I really think you need to make your best effort to patch things up with your cousin, so you can talk to the girl and be supportive to her and what she wants to do.
Anonymous wrote:Oh and I should add, she is a teen not 5 reporting is up to her if she wants to she should but it usually does more harm than good
Some will argue he will do it again and yes he likely will and again he likely won't spend a day in jail
The damage from having some people not believe her is what will add to her shame
Anonymous wrote:Call CPS. Make sure they know the suspect is a cop. It won't be the first time for them. Your cousin's DD may be maybe to ask the court for emancipation.
Anonymous wrote:Wow op, I'm the one that responded about the 2/100 go to jail.
Ignore that other hostile poster.
I get that it might be easier to say what you feel tha. What the girl feels
Still - you want to help her and that's why you posted
Good luck. Check in often with the girl if she has such a crazy home life
Anonymous wrote:That was the plan, but thanks for your permission. p.s., you are making this about you...
Anonymous wrote:I am surprised and very sad to see this as a response. I know this is how it is, but this is not how it should be. I have a daughter and I can't imagine letting someone touch her and doing nothing about it. I feel like part of healing is holding the person who hurt you accountable.
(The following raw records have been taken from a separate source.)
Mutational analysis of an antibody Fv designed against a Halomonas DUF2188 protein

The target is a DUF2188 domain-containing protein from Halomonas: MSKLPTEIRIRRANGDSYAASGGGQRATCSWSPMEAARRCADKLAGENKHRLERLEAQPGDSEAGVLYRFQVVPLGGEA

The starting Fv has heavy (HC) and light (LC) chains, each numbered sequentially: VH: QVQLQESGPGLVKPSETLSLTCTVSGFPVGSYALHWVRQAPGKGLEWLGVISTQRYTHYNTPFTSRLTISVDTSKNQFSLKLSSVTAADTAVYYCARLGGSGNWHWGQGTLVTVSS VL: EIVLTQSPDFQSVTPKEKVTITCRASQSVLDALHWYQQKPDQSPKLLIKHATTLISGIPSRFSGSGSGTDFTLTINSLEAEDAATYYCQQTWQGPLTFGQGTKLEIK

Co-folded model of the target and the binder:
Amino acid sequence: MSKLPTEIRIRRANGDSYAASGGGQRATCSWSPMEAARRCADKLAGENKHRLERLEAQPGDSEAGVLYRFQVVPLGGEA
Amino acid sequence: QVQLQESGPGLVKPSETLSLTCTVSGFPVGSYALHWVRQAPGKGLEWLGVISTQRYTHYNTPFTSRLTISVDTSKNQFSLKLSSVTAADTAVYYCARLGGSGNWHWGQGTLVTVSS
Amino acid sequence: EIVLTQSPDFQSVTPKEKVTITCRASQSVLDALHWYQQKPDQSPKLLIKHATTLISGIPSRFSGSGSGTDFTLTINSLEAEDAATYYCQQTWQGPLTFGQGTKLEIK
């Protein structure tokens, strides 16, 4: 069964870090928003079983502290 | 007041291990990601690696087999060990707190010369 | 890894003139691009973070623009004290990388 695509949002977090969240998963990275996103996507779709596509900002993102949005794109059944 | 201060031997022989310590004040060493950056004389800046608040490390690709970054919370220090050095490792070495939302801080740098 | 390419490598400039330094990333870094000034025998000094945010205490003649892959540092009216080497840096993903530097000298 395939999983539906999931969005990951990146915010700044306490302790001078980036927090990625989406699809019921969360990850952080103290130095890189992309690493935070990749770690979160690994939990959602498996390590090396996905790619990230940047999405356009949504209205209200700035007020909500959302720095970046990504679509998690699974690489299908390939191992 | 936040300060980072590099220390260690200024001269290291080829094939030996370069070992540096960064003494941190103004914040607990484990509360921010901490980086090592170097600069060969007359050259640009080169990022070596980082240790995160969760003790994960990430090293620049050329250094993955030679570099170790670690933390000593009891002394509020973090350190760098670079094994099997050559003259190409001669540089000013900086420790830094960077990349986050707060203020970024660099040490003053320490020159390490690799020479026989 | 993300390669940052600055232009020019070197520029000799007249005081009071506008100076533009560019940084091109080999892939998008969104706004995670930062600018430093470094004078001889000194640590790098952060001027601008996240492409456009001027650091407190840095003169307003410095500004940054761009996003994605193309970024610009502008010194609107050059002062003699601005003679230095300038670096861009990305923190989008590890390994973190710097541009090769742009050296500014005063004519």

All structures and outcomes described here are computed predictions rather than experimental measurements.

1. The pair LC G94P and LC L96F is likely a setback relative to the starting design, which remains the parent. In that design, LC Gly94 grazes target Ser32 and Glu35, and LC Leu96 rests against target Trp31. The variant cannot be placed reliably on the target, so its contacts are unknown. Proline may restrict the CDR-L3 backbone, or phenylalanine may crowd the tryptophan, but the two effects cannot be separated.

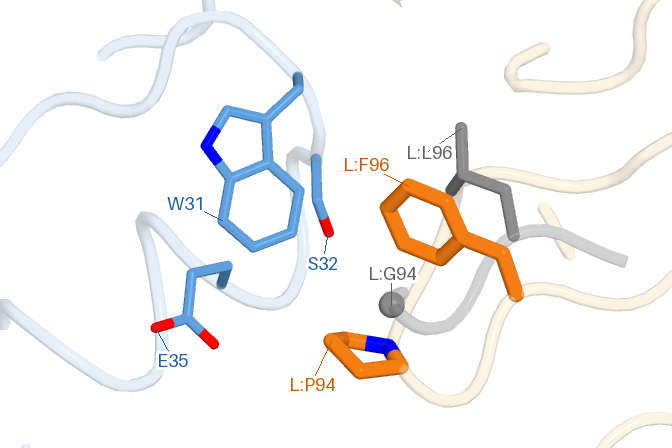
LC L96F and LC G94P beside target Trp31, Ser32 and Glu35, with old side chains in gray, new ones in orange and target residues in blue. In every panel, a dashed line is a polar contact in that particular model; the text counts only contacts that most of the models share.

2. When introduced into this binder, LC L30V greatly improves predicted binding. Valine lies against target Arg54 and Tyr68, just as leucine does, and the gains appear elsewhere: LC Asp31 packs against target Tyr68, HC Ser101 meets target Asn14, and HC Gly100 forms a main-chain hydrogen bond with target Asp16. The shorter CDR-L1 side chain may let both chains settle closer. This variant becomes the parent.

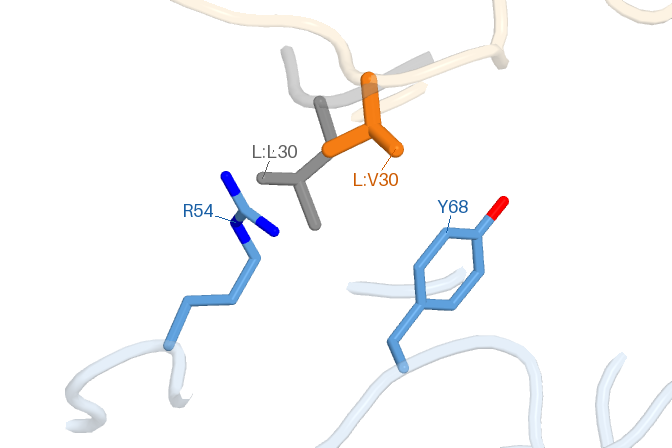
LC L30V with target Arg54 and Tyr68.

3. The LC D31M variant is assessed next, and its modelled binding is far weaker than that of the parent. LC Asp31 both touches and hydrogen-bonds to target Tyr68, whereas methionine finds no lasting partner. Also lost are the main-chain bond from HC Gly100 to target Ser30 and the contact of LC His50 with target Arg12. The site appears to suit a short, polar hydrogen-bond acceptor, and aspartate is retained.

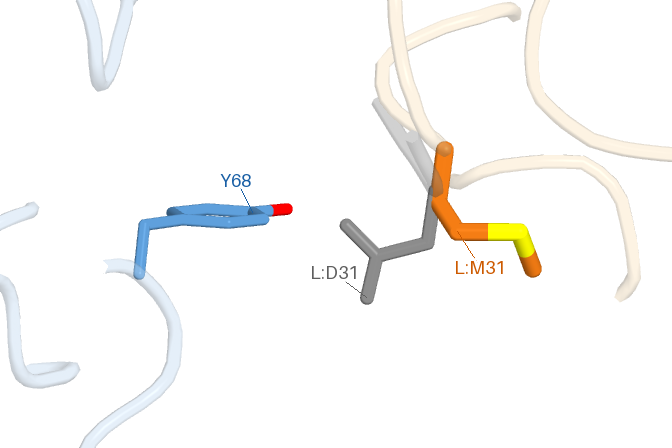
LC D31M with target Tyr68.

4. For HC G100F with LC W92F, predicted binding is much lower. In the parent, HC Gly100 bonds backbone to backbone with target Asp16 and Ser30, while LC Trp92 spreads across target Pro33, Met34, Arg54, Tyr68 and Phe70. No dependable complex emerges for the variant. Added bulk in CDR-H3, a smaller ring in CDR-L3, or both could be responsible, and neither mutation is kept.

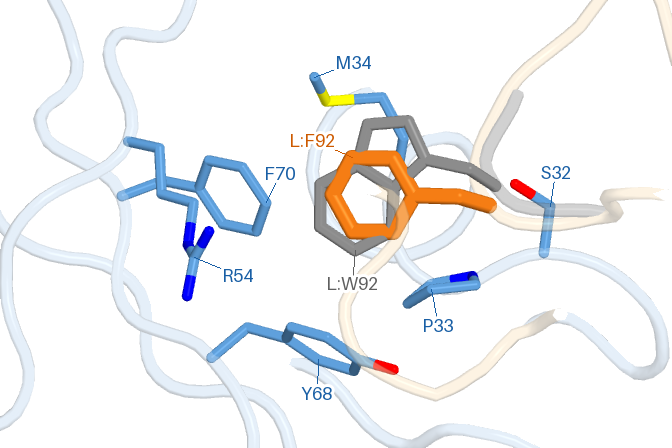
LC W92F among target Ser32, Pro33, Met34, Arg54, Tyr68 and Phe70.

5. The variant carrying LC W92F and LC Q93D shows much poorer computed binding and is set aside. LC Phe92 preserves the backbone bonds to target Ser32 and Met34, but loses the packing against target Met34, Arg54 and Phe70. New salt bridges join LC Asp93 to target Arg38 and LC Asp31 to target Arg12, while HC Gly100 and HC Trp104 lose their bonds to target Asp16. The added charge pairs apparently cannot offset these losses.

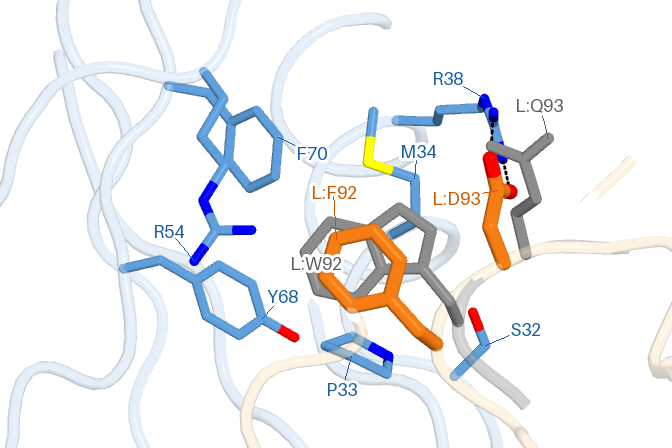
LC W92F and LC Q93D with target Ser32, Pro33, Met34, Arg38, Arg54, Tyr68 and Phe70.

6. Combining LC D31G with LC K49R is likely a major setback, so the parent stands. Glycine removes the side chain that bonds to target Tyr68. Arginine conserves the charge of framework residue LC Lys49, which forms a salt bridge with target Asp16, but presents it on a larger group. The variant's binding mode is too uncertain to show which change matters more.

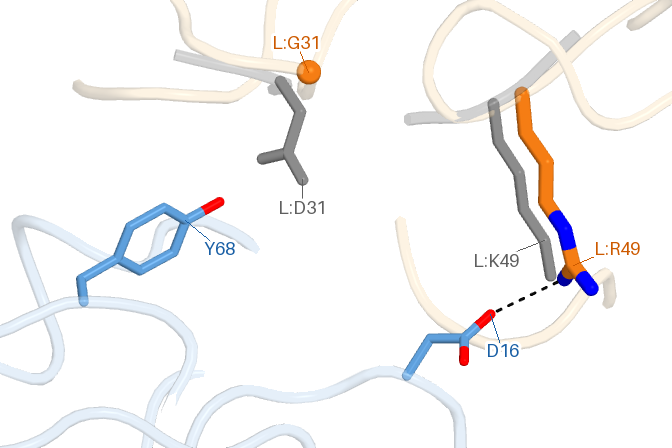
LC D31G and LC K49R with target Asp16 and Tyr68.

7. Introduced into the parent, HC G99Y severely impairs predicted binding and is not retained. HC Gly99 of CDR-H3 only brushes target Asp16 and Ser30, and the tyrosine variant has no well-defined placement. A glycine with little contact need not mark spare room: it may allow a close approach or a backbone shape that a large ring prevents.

I know you all aren't privy to a lot of the backstory, but my cousin has a pattern of making poor decisions (6 kids/6 different fathers, none of the fathers around etc). She pedestals men and I feel like not holding this clown accountable is sending a message to the daughter that she isn't worthy of being vindicated. I feel like my cousin set the tone for her daughter to think that she should let it go.
In any event, I will contact RAINN to get more guidance, because all these months later I just can't let it go.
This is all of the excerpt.